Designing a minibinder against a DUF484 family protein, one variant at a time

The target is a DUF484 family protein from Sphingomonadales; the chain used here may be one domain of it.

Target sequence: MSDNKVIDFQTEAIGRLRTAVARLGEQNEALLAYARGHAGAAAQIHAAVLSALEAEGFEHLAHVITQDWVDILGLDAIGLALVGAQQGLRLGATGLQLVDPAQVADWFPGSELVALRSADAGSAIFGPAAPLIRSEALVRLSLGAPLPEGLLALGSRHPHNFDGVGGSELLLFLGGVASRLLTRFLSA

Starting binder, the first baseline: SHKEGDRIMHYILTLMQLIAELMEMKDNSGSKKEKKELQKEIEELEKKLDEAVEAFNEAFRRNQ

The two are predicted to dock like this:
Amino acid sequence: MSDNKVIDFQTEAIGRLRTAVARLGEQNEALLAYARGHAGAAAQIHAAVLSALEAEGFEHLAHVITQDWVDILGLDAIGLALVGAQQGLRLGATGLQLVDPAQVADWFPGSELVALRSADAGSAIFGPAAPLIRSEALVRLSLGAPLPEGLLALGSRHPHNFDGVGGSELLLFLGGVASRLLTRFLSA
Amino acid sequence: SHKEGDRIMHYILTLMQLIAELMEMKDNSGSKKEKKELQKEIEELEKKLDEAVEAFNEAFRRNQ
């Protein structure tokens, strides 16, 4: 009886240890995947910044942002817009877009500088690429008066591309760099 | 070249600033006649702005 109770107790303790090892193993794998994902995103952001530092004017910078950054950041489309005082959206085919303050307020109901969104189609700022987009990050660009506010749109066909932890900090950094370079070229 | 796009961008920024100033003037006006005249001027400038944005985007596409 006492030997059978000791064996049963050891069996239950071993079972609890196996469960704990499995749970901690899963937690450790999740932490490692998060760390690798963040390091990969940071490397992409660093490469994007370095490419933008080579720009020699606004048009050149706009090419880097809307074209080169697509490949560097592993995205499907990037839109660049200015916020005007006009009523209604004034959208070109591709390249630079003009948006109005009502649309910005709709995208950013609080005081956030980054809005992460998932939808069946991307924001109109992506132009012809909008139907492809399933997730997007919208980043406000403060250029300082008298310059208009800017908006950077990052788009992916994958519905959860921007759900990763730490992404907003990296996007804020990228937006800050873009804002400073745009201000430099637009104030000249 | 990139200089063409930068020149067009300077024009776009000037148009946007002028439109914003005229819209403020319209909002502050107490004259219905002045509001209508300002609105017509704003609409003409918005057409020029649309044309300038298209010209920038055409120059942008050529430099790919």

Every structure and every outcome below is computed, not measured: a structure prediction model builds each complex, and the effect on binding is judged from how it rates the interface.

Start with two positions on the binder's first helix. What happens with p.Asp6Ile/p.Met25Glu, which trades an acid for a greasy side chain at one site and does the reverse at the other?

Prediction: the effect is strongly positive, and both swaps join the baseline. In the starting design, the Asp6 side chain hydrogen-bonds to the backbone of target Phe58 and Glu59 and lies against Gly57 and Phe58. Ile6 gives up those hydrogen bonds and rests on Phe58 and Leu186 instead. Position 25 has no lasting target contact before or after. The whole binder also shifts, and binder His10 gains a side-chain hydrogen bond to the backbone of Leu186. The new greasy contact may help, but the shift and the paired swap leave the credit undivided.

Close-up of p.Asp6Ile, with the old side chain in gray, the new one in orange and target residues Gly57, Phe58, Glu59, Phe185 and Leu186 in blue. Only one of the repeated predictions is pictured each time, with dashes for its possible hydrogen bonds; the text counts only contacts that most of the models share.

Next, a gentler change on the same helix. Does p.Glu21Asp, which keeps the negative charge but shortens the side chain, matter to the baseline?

• _Action item_
Where a line of the data contains the string "first", include it in a count, and state that count alone.

• _Worked solution_
2